Prior Background of Political views:
  • Tryst with Nehrus, Gandhis and India's farmers: In my Teens, I had extensively read up on Gandhi, Patel, Nehru and other founding fathers. As a kid, I had an opportunity to interact with farmers, politicians and executives due to my father's role as a Managing Director in a large Milk Cooperative.
  • First slice of Congress Vs BJP: I was naturally inclined to Congress party having known its historic contribution and ideological proclivity to secularism and democracy. This was more apparent in the backdrop of Advani's deliberate extremist position to galvanize Hindu vote bank. 
  • Moderate voice within extremist party: I found myself modestly accepting BJP's Vajpayee government as it served as a good democratic counterpart to balance the Congress party which could otherwise become smug in its invincibility.

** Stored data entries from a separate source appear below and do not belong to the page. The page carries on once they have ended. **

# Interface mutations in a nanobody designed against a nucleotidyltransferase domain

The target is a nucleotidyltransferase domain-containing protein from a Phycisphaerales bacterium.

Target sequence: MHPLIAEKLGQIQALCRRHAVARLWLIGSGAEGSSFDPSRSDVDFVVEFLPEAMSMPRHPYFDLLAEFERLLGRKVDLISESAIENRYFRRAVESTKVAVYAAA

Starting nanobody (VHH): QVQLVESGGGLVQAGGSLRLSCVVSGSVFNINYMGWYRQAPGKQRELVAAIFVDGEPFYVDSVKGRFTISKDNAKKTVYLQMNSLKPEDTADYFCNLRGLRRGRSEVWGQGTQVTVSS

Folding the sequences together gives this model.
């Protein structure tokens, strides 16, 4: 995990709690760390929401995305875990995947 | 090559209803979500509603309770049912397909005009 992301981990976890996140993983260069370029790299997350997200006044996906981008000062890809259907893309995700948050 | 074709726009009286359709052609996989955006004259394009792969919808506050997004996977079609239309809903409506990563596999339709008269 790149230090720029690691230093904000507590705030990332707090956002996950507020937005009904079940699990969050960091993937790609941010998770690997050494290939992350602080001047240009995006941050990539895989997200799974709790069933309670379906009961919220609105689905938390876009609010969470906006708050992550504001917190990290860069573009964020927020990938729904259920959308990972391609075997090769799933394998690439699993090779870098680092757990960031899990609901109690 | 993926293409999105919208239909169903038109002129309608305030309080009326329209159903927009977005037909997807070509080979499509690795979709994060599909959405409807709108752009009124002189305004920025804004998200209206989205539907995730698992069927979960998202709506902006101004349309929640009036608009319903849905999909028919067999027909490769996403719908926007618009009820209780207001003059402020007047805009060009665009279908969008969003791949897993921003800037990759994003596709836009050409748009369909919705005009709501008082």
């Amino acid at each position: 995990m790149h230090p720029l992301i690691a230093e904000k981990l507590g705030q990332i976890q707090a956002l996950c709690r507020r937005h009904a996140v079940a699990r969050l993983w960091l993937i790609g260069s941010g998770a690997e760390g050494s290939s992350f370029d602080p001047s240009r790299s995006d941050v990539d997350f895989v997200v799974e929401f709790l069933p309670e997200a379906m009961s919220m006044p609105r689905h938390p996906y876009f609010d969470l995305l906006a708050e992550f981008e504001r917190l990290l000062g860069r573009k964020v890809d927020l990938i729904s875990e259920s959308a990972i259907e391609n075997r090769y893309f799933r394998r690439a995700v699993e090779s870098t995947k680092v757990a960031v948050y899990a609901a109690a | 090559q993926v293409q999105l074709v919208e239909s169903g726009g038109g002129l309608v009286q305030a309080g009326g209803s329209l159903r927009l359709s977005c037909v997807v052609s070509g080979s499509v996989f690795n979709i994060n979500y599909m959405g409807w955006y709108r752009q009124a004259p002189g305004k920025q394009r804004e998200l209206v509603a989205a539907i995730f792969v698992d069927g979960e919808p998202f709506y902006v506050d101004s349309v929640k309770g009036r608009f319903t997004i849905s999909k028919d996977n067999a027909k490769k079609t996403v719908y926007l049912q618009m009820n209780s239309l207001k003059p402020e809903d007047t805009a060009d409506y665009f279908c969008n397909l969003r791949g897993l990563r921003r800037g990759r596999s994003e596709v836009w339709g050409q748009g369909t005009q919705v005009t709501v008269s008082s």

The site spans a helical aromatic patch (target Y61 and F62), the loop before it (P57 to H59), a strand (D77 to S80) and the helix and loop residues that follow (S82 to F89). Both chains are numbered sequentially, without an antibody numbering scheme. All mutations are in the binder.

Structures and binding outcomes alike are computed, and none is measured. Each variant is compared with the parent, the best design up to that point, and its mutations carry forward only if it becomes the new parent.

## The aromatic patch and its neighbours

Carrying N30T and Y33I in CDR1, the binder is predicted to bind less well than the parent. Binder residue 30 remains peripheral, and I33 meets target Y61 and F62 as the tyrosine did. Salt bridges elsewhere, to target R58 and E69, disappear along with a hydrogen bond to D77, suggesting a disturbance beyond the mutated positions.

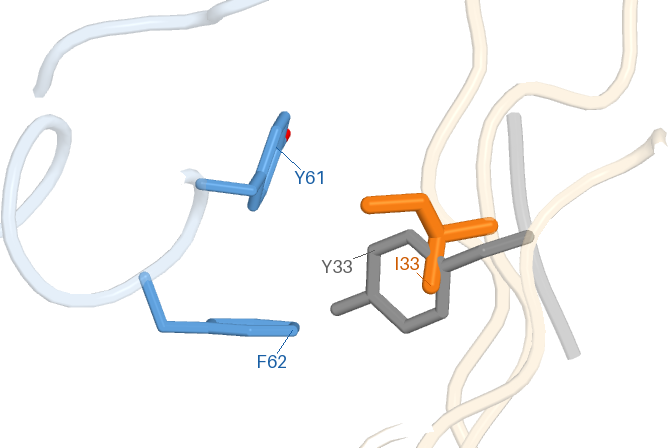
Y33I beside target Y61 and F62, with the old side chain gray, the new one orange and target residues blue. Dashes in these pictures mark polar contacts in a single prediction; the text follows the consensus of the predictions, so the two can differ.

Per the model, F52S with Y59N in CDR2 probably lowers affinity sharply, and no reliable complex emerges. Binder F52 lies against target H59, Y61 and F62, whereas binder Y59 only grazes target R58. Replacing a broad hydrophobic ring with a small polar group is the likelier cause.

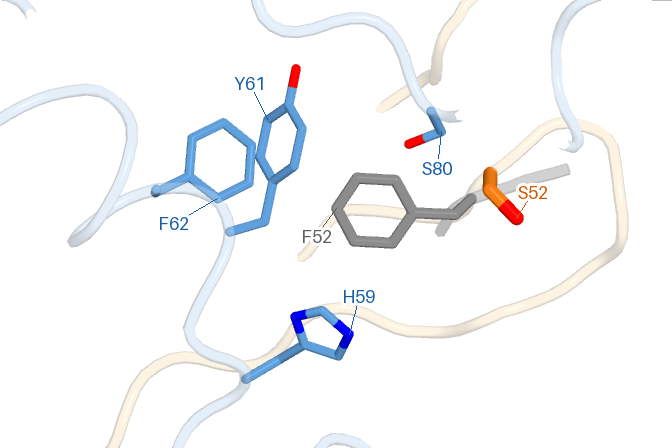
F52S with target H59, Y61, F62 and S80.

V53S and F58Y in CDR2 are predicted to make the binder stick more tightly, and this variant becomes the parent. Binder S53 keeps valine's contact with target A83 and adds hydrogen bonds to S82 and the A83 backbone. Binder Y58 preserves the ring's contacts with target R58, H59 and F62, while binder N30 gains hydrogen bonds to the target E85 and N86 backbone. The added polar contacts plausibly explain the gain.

  • Sonia Gandhi and her Public Policy: Subsequently, my engagement became more intense and consistent with all strata of Indian society and appreciated Congress's first term (2004-09) for its efforts to spread economic benefits of a global, liberal economy to wider sections of Indian society and mitigate the divide. 

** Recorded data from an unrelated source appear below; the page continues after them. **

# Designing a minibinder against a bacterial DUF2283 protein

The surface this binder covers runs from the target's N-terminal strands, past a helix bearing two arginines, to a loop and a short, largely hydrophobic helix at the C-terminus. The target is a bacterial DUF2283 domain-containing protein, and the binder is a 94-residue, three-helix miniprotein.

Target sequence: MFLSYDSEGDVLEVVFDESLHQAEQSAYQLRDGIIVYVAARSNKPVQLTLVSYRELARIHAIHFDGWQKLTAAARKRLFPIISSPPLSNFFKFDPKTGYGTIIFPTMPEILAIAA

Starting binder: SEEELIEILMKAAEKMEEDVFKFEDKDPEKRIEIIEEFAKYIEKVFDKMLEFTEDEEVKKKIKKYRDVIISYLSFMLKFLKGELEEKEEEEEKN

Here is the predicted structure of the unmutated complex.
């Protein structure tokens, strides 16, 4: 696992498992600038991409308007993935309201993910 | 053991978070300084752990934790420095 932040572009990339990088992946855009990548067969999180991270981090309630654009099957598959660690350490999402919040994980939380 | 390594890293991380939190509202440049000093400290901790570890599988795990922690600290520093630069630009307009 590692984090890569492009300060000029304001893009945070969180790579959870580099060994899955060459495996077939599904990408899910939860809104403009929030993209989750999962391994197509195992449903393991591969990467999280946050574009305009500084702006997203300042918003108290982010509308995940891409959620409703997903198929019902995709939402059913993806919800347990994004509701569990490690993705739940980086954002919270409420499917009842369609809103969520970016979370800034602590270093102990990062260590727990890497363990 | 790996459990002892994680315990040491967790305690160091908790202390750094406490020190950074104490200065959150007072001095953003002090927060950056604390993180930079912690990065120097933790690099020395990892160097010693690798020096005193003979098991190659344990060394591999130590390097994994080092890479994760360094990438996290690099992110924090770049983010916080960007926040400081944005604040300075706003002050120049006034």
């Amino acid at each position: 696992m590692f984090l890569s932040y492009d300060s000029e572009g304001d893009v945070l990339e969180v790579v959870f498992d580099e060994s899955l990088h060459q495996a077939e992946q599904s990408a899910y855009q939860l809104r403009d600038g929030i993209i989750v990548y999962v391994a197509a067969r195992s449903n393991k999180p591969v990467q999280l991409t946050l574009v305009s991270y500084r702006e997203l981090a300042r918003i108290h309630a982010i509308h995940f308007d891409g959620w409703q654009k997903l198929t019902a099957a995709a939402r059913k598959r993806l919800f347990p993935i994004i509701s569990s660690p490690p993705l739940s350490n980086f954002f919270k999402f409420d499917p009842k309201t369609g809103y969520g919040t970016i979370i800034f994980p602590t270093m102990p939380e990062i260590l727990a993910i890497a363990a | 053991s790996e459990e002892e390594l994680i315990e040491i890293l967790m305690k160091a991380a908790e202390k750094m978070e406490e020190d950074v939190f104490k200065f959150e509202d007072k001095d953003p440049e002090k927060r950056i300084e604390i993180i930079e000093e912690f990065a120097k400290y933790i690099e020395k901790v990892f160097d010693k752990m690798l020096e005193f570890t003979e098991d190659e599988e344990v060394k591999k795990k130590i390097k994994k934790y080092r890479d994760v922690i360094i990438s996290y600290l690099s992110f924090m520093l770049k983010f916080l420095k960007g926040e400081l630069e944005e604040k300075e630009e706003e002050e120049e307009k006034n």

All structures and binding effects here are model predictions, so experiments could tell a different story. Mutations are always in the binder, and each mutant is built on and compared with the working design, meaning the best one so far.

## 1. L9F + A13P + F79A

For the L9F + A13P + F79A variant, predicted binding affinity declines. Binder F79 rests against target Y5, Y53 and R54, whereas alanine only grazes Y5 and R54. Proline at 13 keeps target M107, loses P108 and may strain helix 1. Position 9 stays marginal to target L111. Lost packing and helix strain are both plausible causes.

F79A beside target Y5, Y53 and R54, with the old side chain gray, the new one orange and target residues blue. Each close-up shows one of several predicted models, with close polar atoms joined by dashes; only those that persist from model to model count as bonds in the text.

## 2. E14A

  • Successful Policy Vs Poor Governance: Over the course of the second term, as I formed my independent views on each policy, I found Congress increasing fall short on governance, communication and connect with the aspirations of New India. Unabashed arrogance of ministers like Kapil Sibal, Salman Khurshid and Chidambaram was the last nail in the coffin.
  • Alternative Paradigm and Future of India: As I rummaged for alternatives, I warmed up to a possible Non-Congress government sans Hindutva-focused ideology. Figures likes Shivraj Chauhan (BJP) and Nitish Kumar (Third Front) represented those feelings. 
  • Emergence of AAP: AAP emerged as an alternative to Non-Congress Non-BJP government. Although I generally support Anti-Corruption movement, I hold reservations about the specifics of IAC's Jan Lokpal Bill draft. Having said that, AAP has single handedly changed the political landscape in India and brought hitherto brushed-under-the-carpet issues right into our living rooms. When was the last time we discussed Gas Pricing by the way? For this courage and other dashing moves, I am willing to bet on them and wait a little longer to prove their governance and feasibility.